Problem requirements: When you reproduce the listing, keep every word as it is and drop the pictures.

[Opening Data listing section]

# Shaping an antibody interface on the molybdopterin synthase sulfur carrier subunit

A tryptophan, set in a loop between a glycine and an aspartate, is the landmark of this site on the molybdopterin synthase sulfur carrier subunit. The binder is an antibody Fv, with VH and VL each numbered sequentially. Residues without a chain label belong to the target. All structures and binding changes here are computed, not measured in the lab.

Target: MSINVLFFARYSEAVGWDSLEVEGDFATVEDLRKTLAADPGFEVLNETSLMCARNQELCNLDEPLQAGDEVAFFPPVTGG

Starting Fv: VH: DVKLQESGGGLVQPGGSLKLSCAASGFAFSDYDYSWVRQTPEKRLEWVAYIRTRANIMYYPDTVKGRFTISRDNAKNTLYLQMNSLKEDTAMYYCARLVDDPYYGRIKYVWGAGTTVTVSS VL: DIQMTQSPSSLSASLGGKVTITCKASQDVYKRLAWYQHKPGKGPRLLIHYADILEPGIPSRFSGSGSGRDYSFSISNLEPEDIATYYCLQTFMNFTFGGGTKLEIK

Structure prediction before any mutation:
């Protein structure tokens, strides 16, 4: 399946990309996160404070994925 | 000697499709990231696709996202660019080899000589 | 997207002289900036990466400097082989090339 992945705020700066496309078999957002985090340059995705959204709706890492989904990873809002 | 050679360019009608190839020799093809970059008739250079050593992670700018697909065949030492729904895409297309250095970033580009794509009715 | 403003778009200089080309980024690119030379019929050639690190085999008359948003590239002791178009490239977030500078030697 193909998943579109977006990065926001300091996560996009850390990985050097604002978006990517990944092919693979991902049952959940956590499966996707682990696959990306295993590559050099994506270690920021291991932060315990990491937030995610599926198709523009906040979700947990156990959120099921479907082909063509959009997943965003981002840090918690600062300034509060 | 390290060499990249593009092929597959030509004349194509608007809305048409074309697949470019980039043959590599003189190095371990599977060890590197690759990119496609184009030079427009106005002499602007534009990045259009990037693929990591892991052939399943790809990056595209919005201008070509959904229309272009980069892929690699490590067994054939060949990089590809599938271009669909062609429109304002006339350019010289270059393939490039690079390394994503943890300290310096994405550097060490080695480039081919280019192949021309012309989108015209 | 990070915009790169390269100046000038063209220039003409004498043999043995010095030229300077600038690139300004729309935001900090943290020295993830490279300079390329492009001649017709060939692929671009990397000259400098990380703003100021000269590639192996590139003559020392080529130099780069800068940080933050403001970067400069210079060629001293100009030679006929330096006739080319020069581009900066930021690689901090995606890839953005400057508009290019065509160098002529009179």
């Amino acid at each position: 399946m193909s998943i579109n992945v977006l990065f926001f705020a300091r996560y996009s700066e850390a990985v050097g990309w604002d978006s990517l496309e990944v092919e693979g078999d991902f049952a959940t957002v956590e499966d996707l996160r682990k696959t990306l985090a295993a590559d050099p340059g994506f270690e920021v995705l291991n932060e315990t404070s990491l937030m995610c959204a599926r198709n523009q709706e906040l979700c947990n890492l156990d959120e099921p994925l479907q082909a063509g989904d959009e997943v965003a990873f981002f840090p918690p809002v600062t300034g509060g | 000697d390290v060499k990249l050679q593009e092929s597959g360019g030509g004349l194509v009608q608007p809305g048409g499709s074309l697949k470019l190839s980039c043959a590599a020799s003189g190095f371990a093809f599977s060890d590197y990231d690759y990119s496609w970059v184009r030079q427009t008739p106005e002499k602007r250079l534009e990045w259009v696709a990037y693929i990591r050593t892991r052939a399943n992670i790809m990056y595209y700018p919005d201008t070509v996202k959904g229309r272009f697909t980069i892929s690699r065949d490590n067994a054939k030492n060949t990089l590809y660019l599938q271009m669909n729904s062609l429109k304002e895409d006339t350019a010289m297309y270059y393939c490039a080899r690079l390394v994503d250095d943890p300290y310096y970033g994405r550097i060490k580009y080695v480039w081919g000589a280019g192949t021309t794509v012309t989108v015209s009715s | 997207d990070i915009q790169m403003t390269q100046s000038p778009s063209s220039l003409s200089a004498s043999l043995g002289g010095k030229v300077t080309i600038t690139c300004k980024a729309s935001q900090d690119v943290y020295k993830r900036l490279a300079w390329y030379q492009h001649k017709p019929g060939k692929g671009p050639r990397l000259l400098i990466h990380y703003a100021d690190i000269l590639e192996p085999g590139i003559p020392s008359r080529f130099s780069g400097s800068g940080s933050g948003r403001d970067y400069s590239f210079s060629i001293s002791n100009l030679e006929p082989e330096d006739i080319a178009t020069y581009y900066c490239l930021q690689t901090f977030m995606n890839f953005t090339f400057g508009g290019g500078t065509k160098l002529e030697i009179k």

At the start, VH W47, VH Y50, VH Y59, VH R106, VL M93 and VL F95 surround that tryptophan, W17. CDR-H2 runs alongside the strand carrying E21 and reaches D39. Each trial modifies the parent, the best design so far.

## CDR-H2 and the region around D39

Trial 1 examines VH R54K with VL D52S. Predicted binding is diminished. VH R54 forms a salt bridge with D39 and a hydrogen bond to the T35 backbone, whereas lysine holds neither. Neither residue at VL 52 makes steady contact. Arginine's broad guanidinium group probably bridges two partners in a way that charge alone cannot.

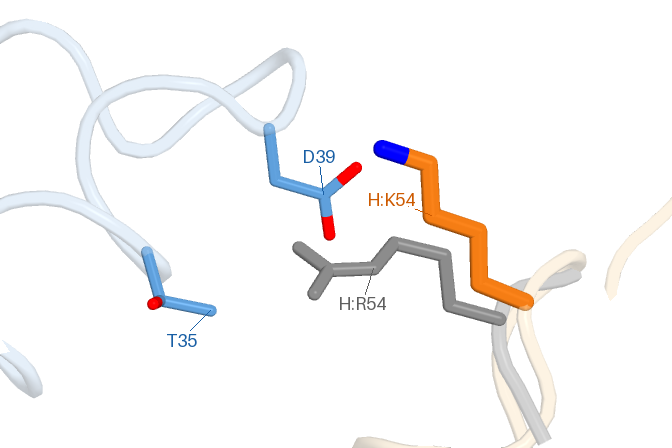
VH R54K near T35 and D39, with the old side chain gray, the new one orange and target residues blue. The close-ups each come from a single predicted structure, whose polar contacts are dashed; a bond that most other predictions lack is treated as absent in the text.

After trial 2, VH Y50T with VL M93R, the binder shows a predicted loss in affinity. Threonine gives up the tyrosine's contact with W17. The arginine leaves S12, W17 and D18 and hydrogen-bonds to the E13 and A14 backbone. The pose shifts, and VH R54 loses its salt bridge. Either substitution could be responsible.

[Closing Data listing section]

Solved problem:
# Shaping an antibody interface on the molybdopterin synthase sulfur carrier subunit

A tryptophan, set in a loop between a glycine and an aspartate, is the landmark of this site on the molybdopterin synthase sulfur carrier subunit. The binder is an antibody Fv, with VH and VL each numbered sequentially. Residues without a chain label belong to the target. All structures and binding changes here are computed, not measured in the lab.

Target: MSINVLFFARYSEAVGWDSLEVEGDFATVEDLRKTLAADPGFEVLNETSLMCARNQELCNLDEPLQAGDEVAFFPPVTGG

Starting Fv: VH: DVKLQESGGGLVQPGGSLKLSCAASGFAFSDYDYSWVRQTPEKRLEWVAYIRTRANIMYYPDTVKGRFTISRDNAKNTLYLQMNSLKEDTAMYYCARLVDDPYYGRIKYVWGAGTTVTVSS VL: DIQMTQSPSSLSASLGGKVTITCKASQDVYKRLAWYQHKPGKGPRLLIHYADILEPGIPSRFSGSGSGRDYSFSISNLEPEDIATYYCLQTFMNFTFGGGTKLEIK

Structure prediction before any mutation:
């Protein structure tokens, strides 16, 4: 399946990309996160404070994925 | 000697499709990231696709996202660019080899000589 | 997207002289900036990466400097082989090339 992945705020700066496309078999957002985090340059995705959204709706890492989904990873809002 | 050679360019009608190839020799093809970059008739250079050593992670700018697909065949030492729904895409297309250095970033580009794509009715 | 403003778009200089080309980024690119030379019929050639690190085999008359948003590239002791178009490239977030500078030697 193909998943579109977006990065926001300091996560996009850390990985050097604002978006990517990944092919693979991902049952959940956590499966996707682990696959990306295993590559050099994506270690920021291991932060315990990491937030995610599926198709523009906040979700947990156990959120099921479907082909063509959009997943965003981002840090918690600062300034509060 | 390290060499990249593009092929597959030509004349194509608007809305048409074309697949470019980039043959590599003189190095371990599977060890590197690759990119496609184009030079427009106005002499602007534009990045259009990037693929990591892991052939399943790809990056595209919005201008070509959904229309272009980069892929690699490590067994054939060949990089590809599938271009669909062609429109304002006339350019010289270059393939490039690079390394994503943890300290310096994405550097060490080695480039081919280019192949021309012309989108015209 | 990070915009790169390269100046000038063209220039003409004498043999043995010095030229300077600038690139300004729309935001900090943290020295993830490279300079390329492009001649017709060939692929671009990397000259400098990380703003100021000269590639192996590139003559020392080529130099780069800068940080933050403001970067400069210079060629001293100009030679006929330096006739080319020069581009900066930021690689901090995606890839953005400057508009290019065509160098002529009179």
């Amino acid at each position: 399946m193909s998943i579109n992945v977006l990065f926001f705020a300091r996560y996009s700066e850390a990985v050097g990309w604002d978006s990517l496309e990944v092919e693979g078999d991902f049952a959940t957002v956590e499966d996707l996160r682990k696959t990306l985090a295993a590559d050099p340059g994506f270690e920021v995705l291991n932060e315990t404070s990491l937030m995610c959204a599926r198709n523009q709706e906040l979700c947990n890492l156990d959120e099921p994925l479907q082909a063509g989904d959009e997943v965003a990873f981002f840090p918690p809002v600062t300034g509060g | 000697d390290v060499k990249l050679q593009e092929s597959g360019g030509g004349l194509v009608q608007p809305g048409g499709s074309l697949k470019l190839s980039c043959a590599a020799s003189g190095f371990a093809f599977s060890d590197y990231d690759y990119s496609w970059v184009r030079q427009t008739p106005e002499k602007r250079l534009e990045w259009v696709a990037y693929i990591r050593t892991r052939a399943n992670i790809m990056y595209y700018p919005d201008t070509v996202k959904g229309r272009f697909t980069i892929s690699r065949d490590n067994a054939k030492n060949t990089l590809y660019l599938q271009m669909n729904s062609l429109k304002e895409d006339t350019a010289m297309y270059y393939c490039a080899r690079l390394v994503d250095d943890p300290y310096y970033g994405r550097i060490k580009y080695v480039w081919g000589a280019g192949t021309t794509v012309t989108v015209s009715s | 997207d990070i915009q790169m403003t390269q100046s000038p778009s063209s220039l003409s200089a004498s043999l043995g002289g010095k030229v300077t080309i600038t690139c300004k980024a729309s935001q900090d690119v943290y020295k993830r900036l490279a300079w390329y030379q492009h001649k017709p019929g060939k692929g671009p050639r990397l000259l400098i990466h990380y703003a100021d690190i000269l590639e192996p085999g590139i003559p020392s008359r080529f130099s780069g400097s800068g940080s933050g948003r403001d970067y400069s590239f210079s060629i001293s002791n100009l030679e006929p082989e330096d006739i080319a178009t020069y581009y900066c490239l930021q690689t901090f977030m995606n890839f953005t090339f400057g508009g290019g500078t065509k160098l002529e030697i009179k």

At the start, VH W47, VH Y50, VH Y59, VH R106, VL M93 and VL F95 surround that tryptophan, W17. CDR-H2 runs alongside the strand carrying E21 and reaches D39. Each trial modifies the parent, the best design so far.

## CDR-H2 and the region around D39

Trial 1 examines VH R54K with VL D52S. Predicted binding is diminished. VH R54 forms a salt bridge with D39 and a hydrogen bond to the T35 backbone, whereas lysine holds neither. Neither residue at VL 52 makes steady contact. Arginine's broad guanidinium group probably bridges two partners in a way that charge alone cannot.

VH R54K near T35 and D39, with the old side chain gray, the new one orange and target residues blue. The close-ups each come from a single predicted structure, whose polar contacts are dashed; a bond that most other predictions lack is treated as absent in the text.

After trial 2, VH Y50T with VL M93R, the binder shows a predicted loss in affinity. Threonine gives up the tyrosine's contact with W17. The arginine leaves S12, W17 and D18 and hydrogen-bonds to the E13 and A14 backbone. The pose shifts, and VH R54 loses its salt bridge. Either substitution could be responsible.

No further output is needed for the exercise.